Damaras not banned from demonstrations

by Elvis Muraranganda

Damaras not banned from demonstrations

Windhoek

The Damara King’s Council says its subjects are not banned from participating in peaceful demonstrations, denying allegations that Chief Justus Garoeb has directed his subjects not to partake in demonstrations being mooted against construction of a new parliament.

The council says it advises its subjects to only join the demonstration against the proposed N$2.2 billion new parliament building after the 7-day ban imposed by the police expires.



This is according to Abner Xoagub, who is the secretary general of the council. He was responding to questions from New Era on alleged calls by Damara Chief Justus //Garoeb that Damara-speaking Namibians not take part in the much-hyped planned demonstration.

//Garoeb is believed to have made these remarks during a live broadcast on the NBC’s Damara radio service, leading to a fierce social media backlash against the ageing chief.

It is believed that the traditional leader warned his people to be careful of demonstrations that are “birthed from the North”.

//Garoeb is not new to making such remarks as in 2014 he called on all Damara-speaking Namibians to vote for President Hage Geingob, then a Swapo presidential candidate, as the “Wambos have eaten for too long.”

Speaking to New Era yesterday, Xoagub dismissed talks that //Garoeb was involved in yet another storm of tribal utterance.

“I listened to that show and there are no such things. Maybe those saying these things listened to a different thing. He never said that and I can ask the radio people to send me the recordings and I can listen to them,” Xoagub explained.

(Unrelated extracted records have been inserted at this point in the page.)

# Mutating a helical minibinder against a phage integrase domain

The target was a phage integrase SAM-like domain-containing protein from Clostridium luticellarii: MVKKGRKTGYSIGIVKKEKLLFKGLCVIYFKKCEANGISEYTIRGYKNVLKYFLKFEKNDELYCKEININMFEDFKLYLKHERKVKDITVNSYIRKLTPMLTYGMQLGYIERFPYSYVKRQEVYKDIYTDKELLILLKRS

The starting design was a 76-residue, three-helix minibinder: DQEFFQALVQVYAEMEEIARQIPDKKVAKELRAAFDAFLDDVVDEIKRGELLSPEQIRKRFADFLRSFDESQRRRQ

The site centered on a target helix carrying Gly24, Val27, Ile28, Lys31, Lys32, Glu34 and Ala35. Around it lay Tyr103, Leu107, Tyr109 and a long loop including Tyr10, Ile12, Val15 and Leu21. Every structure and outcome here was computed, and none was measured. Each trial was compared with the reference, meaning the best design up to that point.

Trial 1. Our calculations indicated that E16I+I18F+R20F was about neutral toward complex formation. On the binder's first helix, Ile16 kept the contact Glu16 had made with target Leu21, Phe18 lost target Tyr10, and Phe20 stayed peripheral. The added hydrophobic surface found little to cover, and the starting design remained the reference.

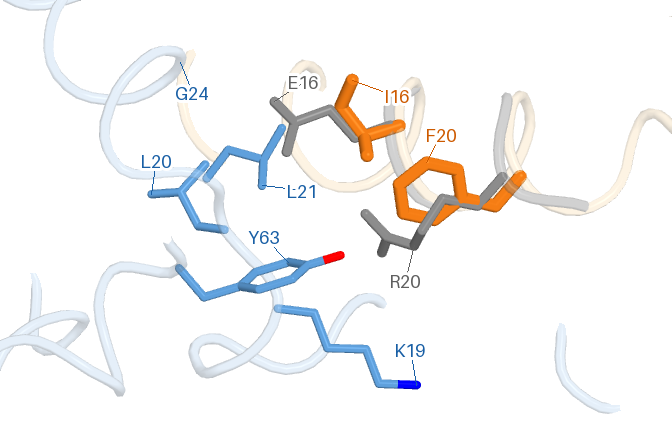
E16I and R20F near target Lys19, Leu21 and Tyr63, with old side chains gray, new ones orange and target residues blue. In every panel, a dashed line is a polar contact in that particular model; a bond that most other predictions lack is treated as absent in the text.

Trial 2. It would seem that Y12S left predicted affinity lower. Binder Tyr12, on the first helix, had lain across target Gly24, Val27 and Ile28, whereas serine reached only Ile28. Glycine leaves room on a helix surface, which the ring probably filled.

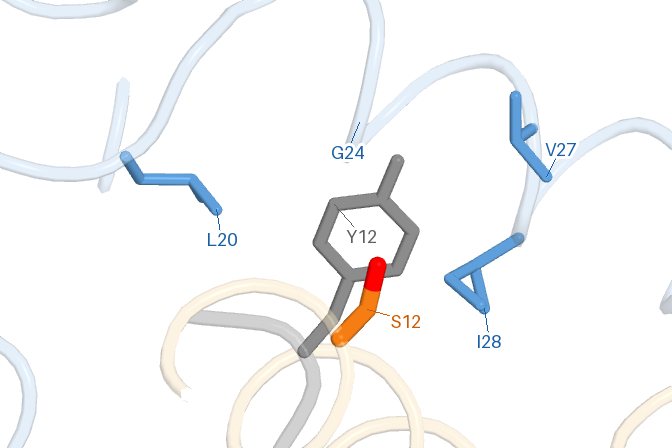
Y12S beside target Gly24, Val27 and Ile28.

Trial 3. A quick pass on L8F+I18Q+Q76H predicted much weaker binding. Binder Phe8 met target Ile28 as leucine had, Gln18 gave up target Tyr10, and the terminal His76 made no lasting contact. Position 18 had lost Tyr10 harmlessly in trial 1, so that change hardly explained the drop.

“If they [Damaras] have to get involved in demonstrations and things, they will get involved because you cannot tell people not to get involved.  If people believe that this cause is a genuine cause then we cannot stop them,” he said.

“That is more of an individual decision which the traditional leaders do not have direct control over.”

He added that if there is a march against the proposed construction of the new parliament building and if some of the Damara people believe it is not the right time for such a project, they have the right to participate in the demonstration and actions that are being taken by the rest of the citizens of the country.

However, Xoagub stressed the situation will be different if there are certain legal restrictions and conditions which would make the action illegal.

“For instance if the head of police says during this period there will be no demonstration, certainly we will tell people to follow the law which is there, but if that period is over then they are free to demonstrate peacefully,” he said.

This is exactly what the chief of police Inspector-General Sebastian Ndeitunga did when he issued a ban on all public demonstrations from June 13 – 18 for security reasons and international visitors to the country during that period.